====== Material provided
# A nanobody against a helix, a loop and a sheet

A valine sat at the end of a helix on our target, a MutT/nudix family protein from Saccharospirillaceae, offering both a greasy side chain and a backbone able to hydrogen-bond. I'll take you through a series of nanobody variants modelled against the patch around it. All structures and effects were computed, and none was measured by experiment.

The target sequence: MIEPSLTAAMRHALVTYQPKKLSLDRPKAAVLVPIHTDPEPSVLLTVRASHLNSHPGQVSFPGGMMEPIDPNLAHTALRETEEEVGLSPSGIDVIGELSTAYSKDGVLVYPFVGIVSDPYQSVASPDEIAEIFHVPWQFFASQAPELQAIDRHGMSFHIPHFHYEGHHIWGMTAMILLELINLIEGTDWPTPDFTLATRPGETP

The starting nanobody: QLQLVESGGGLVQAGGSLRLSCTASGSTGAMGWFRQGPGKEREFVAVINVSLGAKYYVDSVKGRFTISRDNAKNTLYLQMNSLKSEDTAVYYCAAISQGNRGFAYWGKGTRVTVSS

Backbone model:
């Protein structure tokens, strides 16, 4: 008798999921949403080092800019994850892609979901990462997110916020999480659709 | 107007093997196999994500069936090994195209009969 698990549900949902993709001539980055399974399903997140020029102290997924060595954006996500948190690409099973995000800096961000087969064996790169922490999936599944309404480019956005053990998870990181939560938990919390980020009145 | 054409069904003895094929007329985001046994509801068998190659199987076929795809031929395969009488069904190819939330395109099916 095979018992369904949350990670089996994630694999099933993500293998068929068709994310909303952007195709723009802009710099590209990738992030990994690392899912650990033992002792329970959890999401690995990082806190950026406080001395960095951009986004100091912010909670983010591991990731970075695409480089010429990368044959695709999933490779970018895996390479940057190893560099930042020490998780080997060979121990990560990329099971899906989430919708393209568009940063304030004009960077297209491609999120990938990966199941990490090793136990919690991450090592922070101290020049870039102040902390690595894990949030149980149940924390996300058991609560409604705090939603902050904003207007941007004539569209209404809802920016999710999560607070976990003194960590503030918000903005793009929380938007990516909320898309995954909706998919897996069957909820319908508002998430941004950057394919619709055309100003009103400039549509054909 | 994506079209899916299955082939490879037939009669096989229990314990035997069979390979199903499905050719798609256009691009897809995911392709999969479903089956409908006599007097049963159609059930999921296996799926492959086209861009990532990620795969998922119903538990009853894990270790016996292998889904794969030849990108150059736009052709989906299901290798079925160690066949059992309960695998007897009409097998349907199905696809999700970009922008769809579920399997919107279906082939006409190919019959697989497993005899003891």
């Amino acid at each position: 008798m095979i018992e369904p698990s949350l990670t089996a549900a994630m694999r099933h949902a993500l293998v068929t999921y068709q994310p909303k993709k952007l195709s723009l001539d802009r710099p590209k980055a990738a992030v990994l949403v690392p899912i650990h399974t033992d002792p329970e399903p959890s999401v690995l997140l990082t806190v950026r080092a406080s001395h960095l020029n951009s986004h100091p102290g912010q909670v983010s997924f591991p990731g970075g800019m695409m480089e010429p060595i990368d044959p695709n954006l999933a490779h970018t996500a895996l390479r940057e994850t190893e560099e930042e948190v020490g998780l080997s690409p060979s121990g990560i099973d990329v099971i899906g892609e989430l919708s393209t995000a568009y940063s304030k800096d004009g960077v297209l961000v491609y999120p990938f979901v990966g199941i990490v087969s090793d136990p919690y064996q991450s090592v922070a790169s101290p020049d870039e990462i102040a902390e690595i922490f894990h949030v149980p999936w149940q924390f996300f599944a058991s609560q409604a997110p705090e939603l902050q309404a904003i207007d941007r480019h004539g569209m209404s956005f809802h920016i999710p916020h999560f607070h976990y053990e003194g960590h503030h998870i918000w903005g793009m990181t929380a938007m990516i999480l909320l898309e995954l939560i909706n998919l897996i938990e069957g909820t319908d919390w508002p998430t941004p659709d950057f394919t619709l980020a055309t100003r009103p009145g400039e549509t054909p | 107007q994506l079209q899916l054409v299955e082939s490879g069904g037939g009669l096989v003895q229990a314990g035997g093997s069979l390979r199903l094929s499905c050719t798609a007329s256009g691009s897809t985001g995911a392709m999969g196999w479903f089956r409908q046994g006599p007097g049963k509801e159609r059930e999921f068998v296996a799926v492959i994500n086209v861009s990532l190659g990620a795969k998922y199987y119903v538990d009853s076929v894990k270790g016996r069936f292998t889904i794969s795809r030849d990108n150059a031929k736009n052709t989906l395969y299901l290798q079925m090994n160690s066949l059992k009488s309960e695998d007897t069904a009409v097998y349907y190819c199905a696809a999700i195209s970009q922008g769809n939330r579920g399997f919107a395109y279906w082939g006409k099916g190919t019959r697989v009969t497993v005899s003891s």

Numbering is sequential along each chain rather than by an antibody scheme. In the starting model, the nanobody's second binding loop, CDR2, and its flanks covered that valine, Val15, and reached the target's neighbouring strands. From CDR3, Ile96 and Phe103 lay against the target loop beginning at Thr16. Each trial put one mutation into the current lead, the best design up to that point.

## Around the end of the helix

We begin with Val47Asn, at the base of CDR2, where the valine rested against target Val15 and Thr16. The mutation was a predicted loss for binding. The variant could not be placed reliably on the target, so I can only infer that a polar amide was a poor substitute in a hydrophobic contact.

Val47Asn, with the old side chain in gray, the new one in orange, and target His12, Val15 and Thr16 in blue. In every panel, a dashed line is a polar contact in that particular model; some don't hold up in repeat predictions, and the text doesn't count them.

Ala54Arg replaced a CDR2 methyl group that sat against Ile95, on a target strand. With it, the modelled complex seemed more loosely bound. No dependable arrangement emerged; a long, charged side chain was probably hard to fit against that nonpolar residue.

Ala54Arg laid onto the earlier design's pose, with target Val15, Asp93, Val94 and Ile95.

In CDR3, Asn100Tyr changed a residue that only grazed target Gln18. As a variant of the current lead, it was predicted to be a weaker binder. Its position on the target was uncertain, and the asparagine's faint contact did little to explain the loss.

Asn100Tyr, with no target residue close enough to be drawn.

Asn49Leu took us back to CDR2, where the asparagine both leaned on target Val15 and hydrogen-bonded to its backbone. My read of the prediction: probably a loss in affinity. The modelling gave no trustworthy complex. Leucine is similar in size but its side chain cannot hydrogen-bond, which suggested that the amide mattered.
============
Exercise description: Filter the records above down to the lines that hold the string "probably".

Written answer:
Ala54Arg replaced a CDR2 methyl group that sat against Ile95, on a target strand. With it, the modelled complex seemed more loosely bound. No dependable arrangement emerged; a long, charged side chain was probably hard to fit against that nonpolar residue.
Asn49Leu took us back to CDR2, where the asparagine both leaned on target Val15 and hydrogen-bonded to its backbone. My read of the prediction: probably a loss in affinity. The modelling gave no trustworthy complex. Leucine is similar in size but its side chain cannot hydrogen-bond, which suggested that the amide mattered.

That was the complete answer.